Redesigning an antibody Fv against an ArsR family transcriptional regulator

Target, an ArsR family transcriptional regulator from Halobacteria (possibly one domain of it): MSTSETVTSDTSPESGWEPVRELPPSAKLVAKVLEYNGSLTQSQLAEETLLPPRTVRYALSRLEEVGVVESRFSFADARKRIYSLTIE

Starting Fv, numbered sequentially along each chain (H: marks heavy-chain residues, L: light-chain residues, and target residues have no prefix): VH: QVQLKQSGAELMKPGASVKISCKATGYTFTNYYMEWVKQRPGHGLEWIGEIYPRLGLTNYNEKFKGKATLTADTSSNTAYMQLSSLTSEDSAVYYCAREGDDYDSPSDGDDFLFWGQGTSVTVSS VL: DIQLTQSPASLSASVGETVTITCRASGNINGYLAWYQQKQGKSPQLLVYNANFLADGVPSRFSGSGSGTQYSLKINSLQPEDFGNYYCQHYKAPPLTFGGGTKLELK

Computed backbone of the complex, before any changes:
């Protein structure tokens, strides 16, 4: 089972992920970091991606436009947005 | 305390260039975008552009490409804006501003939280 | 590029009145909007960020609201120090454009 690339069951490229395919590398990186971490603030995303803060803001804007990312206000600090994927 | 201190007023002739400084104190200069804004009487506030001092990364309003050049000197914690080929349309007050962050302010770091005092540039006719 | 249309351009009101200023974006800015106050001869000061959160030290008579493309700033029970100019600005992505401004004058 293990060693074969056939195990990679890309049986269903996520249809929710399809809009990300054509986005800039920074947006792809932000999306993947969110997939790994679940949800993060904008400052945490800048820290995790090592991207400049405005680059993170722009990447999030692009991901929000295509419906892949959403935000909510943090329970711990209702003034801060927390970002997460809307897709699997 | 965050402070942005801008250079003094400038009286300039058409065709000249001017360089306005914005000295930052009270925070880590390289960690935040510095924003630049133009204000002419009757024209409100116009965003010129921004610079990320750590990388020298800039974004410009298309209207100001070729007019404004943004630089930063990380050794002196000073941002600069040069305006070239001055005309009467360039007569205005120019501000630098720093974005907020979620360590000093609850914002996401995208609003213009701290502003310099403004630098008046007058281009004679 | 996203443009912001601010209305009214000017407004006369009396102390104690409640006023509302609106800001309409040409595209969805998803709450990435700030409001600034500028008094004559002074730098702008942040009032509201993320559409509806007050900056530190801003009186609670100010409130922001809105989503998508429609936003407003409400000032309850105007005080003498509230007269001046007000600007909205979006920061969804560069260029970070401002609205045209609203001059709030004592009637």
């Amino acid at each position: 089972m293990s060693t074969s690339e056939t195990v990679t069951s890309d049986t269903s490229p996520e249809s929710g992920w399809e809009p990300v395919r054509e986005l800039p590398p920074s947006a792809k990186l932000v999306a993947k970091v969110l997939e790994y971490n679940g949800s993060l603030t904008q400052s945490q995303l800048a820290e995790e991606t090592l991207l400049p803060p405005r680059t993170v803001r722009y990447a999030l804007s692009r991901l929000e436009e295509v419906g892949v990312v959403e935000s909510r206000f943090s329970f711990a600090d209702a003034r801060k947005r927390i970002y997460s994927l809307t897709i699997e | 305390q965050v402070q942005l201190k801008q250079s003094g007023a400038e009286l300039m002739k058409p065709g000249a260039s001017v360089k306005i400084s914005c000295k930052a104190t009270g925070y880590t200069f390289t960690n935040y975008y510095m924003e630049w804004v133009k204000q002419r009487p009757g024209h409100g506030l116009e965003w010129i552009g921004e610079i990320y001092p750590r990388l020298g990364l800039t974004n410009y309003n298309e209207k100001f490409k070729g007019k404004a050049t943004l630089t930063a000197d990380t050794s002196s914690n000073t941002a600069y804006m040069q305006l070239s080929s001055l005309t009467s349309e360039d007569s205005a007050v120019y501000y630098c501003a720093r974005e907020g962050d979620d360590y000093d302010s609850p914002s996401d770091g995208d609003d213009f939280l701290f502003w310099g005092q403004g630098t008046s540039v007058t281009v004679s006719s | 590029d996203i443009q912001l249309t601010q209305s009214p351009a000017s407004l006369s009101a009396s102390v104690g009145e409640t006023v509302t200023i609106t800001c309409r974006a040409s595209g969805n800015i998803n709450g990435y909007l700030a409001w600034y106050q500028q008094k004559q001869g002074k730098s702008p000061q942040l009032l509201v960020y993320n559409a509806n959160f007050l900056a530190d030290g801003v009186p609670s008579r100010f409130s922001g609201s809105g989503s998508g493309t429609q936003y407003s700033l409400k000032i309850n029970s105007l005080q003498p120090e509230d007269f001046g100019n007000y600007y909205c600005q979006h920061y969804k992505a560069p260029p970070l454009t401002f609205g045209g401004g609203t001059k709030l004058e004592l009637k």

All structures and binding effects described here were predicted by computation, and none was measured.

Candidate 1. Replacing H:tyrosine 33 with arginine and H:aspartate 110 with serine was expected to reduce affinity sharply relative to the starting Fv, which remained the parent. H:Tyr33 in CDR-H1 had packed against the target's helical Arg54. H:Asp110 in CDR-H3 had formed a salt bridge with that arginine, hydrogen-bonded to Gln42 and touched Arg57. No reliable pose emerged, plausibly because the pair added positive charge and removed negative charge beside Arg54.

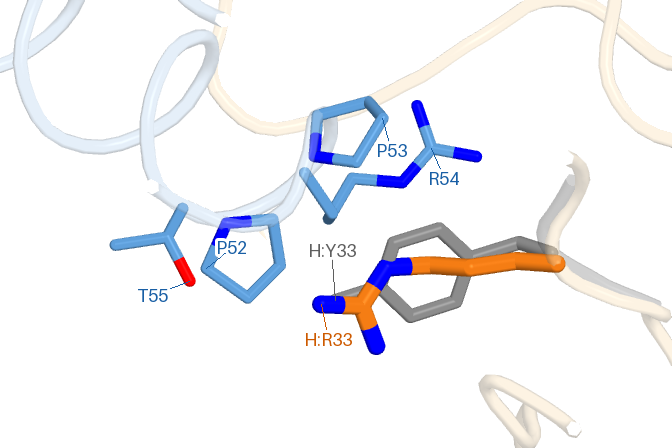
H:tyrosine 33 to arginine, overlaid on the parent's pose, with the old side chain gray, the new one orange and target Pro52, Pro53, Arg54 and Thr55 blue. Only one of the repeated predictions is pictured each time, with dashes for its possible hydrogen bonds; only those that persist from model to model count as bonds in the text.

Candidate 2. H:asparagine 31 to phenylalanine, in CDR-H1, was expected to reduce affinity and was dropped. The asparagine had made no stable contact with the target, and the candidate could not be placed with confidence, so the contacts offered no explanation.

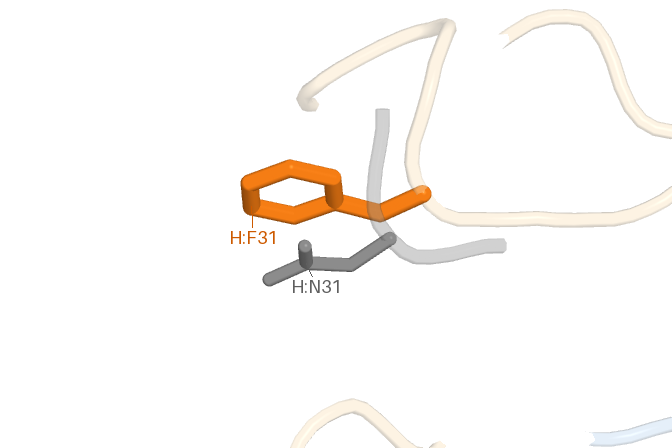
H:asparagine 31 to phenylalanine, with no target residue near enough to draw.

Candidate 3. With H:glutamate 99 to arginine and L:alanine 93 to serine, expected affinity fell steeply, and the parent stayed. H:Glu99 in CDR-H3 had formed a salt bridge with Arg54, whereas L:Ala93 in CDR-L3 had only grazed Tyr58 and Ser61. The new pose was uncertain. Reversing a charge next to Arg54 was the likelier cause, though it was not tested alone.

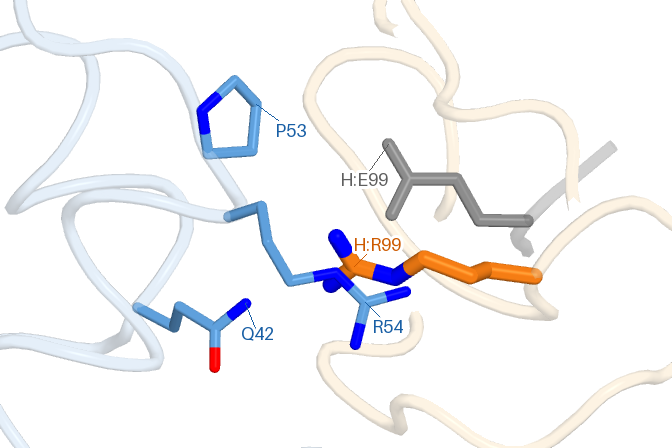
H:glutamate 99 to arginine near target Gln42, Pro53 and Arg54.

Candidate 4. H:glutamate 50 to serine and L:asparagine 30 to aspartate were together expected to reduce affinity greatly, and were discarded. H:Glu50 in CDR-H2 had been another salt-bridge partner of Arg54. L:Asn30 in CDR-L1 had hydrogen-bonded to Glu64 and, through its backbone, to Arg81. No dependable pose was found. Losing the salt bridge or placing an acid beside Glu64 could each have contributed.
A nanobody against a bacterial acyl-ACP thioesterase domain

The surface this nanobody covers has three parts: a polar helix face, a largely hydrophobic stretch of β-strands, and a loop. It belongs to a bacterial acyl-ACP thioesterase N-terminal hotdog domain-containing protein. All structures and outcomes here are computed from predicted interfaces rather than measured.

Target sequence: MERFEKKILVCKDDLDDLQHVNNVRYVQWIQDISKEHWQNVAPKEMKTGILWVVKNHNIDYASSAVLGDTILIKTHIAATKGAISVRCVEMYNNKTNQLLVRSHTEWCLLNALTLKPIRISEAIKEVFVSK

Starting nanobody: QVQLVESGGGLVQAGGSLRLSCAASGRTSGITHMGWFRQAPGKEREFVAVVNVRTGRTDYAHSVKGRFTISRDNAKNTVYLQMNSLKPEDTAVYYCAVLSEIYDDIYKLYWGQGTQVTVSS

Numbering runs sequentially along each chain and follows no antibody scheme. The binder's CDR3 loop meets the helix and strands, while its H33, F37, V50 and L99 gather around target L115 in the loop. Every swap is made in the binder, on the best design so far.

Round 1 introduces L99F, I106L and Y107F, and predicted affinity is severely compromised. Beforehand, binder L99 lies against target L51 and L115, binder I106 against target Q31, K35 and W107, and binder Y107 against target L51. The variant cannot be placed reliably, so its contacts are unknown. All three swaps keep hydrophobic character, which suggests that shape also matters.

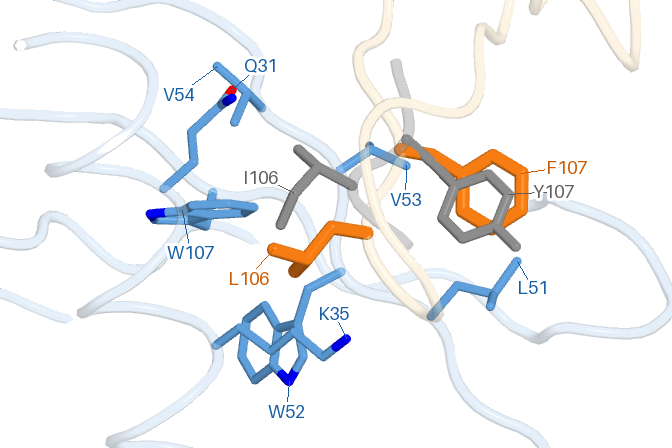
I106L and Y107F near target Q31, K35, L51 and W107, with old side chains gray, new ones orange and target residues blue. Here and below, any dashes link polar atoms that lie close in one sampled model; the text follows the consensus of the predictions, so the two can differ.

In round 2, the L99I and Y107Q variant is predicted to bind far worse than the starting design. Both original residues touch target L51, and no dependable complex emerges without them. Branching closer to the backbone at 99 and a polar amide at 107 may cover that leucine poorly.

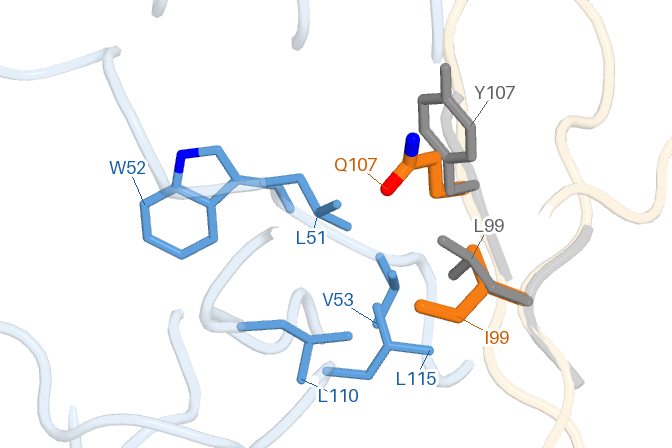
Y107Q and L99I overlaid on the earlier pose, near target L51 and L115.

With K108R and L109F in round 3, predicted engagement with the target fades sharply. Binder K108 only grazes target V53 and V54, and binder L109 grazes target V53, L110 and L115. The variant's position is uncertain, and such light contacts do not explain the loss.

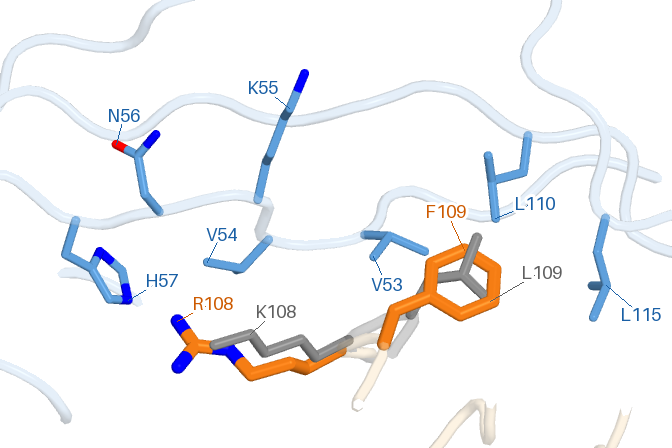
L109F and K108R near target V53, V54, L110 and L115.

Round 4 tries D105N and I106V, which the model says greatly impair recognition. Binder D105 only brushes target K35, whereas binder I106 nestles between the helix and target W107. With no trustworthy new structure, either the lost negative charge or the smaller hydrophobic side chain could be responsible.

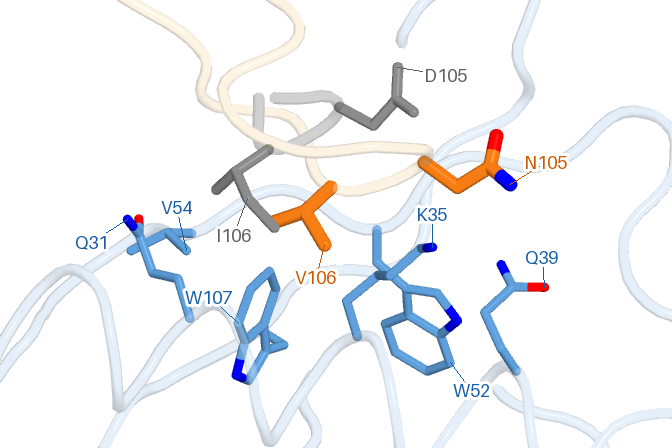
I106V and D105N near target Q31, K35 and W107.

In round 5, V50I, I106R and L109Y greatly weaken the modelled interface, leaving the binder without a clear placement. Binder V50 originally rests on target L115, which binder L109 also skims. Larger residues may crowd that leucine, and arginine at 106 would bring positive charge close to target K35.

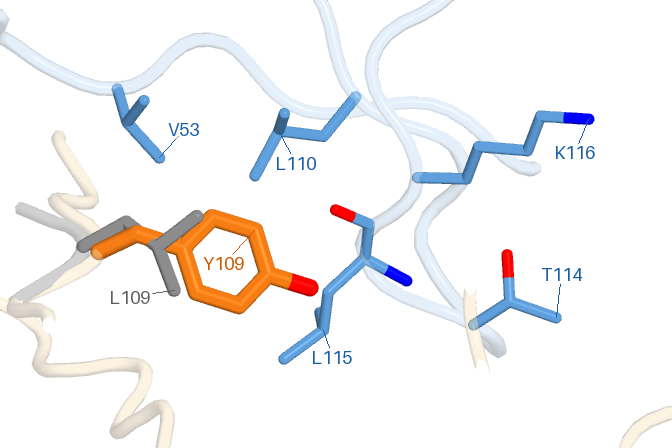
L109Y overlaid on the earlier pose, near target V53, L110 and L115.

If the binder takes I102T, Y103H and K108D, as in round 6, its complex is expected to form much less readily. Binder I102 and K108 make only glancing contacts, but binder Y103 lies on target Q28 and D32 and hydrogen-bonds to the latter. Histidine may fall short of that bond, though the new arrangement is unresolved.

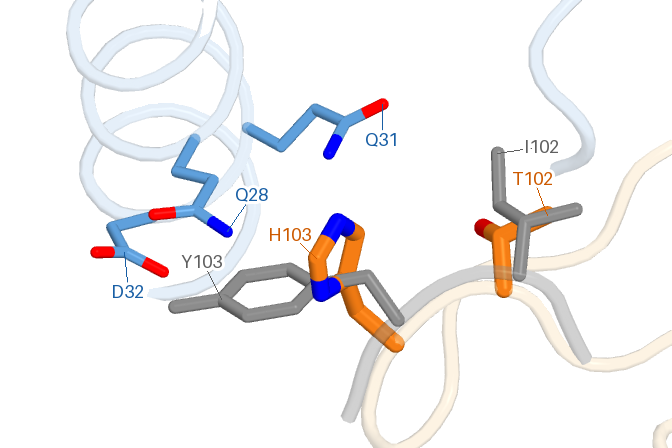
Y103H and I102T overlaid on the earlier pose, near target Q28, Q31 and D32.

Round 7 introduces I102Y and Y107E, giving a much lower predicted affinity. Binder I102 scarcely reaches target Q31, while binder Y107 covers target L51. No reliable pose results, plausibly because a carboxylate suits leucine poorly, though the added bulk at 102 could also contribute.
____________
## Exercise goal
What are the lines above from the one with "I106V and D105N" to the one with "L109Y overlaid on", both included? Reproduce them exactly, without pictures.

## Solution for this exercise
I106V and D105N near target Q31, K35 and W107.

In round 5, V50I, I106R and L109Y greatly weaken the modelled interface, leaving the binder without a clear placement. Binder V50 originally rests on target L115, which binder L109 also skims. Larger residues may crowd that leucine, and arginine at 106 would bring positive charge close to target K35.

L109Y overlaid on the earlier pose, near target V53, L110 and L115.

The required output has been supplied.